WHAT YOU ARE ASKED TO DO: The answer must consist only of the lines in the records below from the line with "Arginine 27 to" to the line with "Glutamine 23 to methionine near", both included, copied word for word with every picture left out.

Items from a dataset
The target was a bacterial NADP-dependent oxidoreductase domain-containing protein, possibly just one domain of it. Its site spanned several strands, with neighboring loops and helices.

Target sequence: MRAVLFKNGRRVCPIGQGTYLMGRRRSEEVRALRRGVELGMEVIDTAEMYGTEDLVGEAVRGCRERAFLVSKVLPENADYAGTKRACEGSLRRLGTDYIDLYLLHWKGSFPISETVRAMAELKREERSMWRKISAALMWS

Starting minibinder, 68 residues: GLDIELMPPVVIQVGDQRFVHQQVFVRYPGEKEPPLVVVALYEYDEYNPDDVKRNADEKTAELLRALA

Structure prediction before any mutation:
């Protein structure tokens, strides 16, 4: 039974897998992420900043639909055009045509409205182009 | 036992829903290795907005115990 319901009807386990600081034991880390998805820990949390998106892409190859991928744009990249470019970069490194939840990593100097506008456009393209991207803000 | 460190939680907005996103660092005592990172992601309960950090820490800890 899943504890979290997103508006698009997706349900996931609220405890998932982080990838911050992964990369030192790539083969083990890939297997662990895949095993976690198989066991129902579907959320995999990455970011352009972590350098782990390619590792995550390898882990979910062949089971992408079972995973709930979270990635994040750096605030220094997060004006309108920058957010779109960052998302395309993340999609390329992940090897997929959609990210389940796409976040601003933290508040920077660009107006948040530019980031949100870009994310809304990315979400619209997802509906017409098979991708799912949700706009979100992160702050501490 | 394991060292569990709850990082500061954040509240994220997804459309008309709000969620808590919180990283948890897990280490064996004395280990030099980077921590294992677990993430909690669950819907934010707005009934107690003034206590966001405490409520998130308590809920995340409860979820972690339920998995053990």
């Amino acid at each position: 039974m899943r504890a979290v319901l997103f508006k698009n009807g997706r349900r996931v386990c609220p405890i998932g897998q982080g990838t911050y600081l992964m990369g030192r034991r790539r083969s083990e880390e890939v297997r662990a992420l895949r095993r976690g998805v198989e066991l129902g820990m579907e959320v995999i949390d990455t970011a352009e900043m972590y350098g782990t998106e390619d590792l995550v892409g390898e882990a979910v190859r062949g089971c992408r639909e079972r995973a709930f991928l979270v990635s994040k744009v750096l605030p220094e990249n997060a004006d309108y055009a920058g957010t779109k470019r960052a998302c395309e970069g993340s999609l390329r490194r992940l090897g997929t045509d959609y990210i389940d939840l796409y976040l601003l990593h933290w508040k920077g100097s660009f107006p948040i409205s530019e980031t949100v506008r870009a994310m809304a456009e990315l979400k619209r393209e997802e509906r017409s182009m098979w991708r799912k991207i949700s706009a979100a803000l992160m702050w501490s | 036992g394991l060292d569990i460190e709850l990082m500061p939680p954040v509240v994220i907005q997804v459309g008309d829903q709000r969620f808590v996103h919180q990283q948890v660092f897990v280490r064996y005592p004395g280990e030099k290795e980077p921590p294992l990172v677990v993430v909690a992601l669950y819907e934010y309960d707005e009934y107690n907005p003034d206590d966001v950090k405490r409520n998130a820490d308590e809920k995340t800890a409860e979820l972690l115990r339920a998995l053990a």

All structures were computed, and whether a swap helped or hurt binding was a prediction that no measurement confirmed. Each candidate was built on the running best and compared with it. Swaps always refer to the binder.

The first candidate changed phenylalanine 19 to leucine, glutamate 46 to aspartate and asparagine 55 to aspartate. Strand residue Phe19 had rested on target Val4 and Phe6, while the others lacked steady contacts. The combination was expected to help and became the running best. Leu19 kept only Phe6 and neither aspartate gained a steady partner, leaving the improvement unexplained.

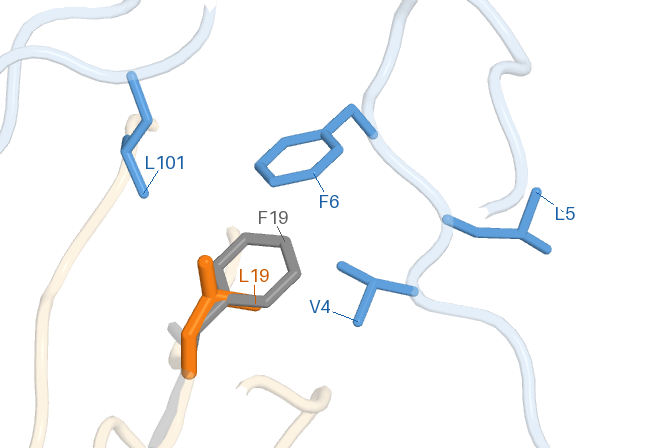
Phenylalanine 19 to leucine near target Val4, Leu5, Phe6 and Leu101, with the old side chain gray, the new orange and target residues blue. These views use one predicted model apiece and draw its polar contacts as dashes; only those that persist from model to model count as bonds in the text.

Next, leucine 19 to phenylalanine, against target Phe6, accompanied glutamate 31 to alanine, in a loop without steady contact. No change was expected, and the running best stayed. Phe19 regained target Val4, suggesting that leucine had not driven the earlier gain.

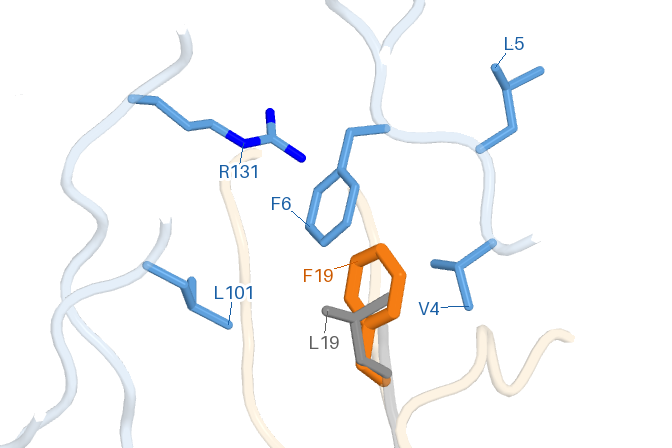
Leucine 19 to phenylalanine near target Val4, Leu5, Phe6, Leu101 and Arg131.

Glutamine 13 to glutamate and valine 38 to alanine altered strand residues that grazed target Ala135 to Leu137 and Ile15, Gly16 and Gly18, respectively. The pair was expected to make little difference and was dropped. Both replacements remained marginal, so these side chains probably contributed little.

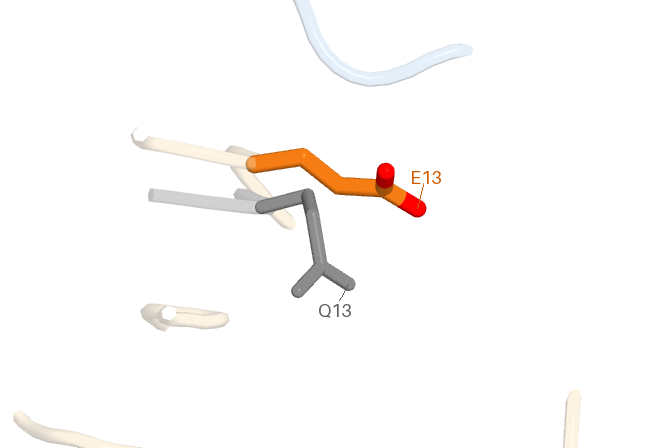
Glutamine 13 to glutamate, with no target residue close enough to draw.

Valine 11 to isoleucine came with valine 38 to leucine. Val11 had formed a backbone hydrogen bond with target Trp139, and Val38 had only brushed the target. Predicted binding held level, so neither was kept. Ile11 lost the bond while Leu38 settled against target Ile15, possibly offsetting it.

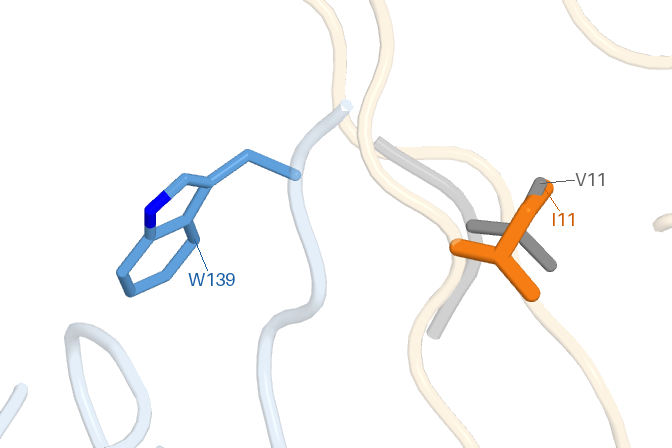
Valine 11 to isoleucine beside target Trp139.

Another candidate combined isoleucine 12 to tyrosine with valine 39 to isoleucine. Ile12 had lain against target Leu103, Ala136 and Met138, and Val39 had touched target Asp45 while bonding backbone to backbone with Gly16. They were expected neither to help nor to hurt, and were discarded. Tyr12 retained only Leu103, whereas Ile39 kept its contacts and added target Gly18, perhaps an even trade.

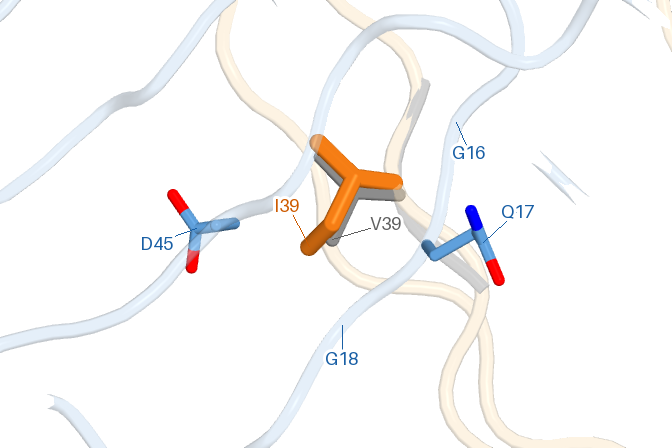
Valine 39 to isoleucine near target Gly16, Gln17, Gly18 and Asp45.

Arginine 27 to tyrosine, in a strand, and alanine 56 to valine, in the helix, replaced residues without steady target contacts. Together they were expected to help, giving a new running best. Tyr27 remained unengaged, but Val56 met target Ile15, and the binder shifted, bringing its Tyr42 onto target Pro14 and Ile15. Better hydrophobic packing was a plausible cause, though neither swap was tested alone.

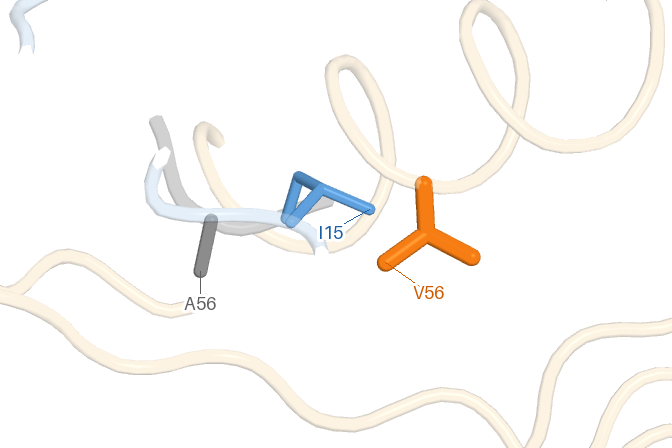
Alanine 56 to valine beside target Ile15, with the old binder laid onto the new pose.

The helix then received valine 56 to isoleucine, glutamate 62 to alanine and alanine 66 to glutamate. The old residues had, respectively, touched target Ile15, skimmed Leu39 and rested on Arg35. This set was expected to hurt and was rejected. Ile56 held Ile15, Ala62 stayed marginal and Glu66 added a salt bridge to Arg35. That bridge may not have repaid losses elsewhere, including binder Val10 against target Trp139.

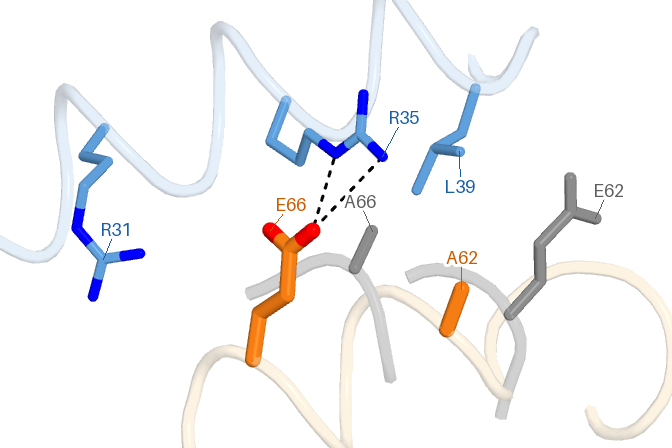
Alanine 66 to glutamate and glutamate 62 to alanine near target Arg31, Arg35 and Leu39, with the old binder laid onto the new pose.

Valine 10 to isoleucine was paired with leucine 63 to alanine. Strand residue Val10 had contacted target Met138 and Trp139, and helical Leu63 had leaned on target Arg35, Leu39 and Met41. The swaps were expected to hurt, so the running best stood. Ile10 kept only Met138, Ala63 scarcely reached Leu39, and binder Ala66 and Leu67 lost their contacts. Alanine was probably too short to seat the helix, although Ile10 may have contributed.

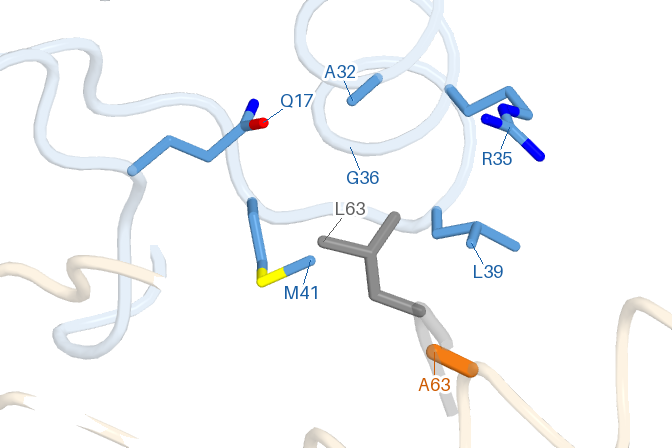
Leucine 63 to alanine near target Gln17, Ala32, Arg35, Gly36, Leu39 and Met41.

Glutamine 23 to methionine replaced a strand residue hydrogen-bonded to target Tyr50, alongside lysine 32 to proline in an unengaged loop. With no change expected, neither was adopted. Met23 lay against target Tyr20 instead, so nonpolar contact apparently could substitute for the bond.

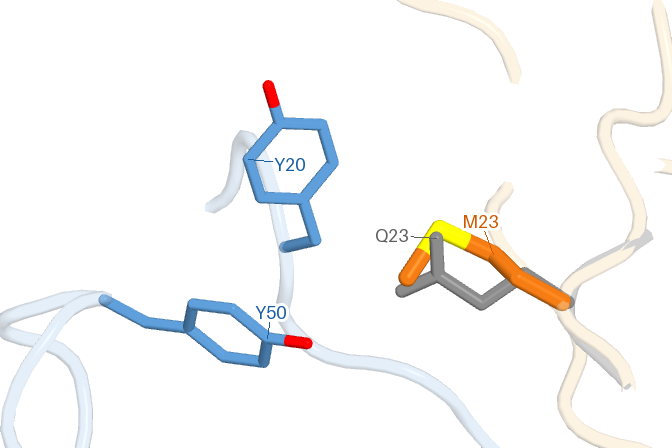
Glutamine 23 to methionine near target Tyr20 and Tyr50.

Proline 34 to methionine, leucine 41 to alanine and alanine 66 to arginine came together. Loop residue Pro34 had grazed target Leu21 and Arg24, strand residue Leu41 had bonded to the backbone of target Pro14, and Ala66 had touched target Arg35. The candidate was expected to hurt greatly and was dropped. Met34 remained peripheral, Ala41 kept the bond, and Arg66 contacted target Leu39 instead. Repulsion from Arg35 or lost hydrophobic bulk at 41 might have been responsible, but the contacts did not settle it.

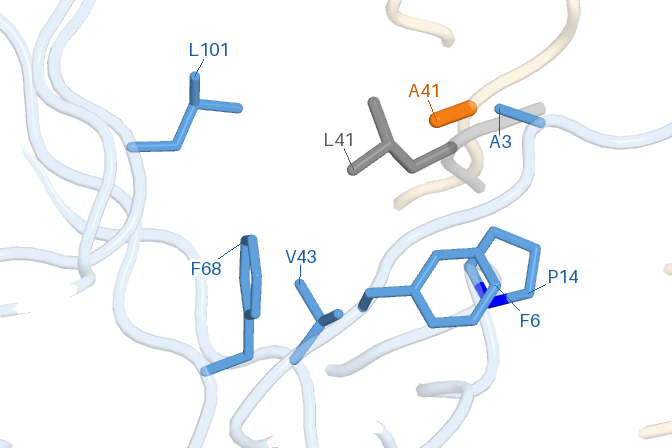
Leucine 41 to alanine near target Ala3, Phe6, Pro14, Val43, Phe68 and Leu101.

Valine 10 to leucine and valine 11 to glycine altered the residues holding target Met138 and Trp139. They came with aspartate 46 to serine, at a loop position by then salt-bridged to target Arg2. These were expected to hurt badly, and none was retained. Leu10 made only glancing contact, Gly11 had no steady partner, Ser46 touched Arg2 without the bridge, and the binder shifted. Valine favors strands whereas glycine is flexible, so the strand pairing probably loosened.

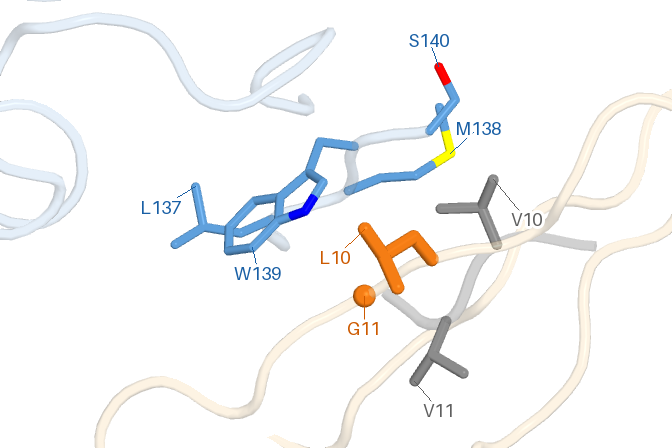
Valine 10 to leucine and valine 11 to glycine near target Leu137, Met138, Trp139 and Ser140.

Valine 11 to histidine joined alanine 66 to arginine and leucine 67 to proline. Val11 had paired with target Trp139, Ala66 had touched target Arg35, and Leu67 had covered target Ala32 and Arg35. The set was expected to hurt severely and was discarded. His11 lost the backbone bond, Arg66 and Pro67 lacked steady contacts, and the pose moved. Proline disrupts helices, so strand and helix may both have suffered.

THE ANSWER:
Arginine 27 to tyrosine, in a strand, and alanine 56 to valine, in the helix, replaced residues without steady target contacts. Together they were expected to help, giving a new running best. Tyr27 remained unengaged, but Val56 met target Ile15, and the binder shifted, bringing its Tyr42 onto target Pro14 and Ile15. Better hydrophobic packing was a plausible cause, though neither swap was tested alone.

Alanine 56 to valine beside target Ile15, with the old binder laid onto the new pose.

The helix then received valine 56 to isoleucine, glutamate 62 to alanine and alanine 66 to glutamate. The old residues had, respectively, touched target Ile15, skimmed Leu39 and rested on Arg35. This set was expected to hurt and was rejected. Ile56 held Ile15, Ala62 stayed marginal and Glu66 added a salt bridge to Arg35. That bridge may not have repaid losses elsewhere, including binder Val10 against target Trp139.

Alanine 66 to glutamate and glutamate 62 to alanine near target Arg31, Arg35 and Leu39, with the old binder laid onto the new pose.

Valine 10 to isoleucine was paired with leucine 63 to alanine. Strand residue Val10 had contacted target Met138 and Trp139, and helical Leu63 had leaned on target Arg35, Leu39 and Met41. The swaps were expected to hurt, so the running best stood. Ile10 kept only Met138, Ala63 scarcely reached Leu39, and binder Ala66 and Leu67 lost their contacts. Alanine was probably too short to seat the helix, although Ile10 may have contributed.

Leucine 63 to alanine near target Gln17, Ala32, Arg35, Gly36, Leu39 and Met41.

Glutamine 23 to methionine replaced a strand residue hydrogen-bonded to target Tyr50, alongside lysine 32 to proline in an unengaged loop. With no change expected, neither was adopted. Met23 lay against target Tyr20 instead, so nonpolar contact apparently could substitute for the bond.

Glutamine 23 to methionine near target Tyr20 and Tyr50.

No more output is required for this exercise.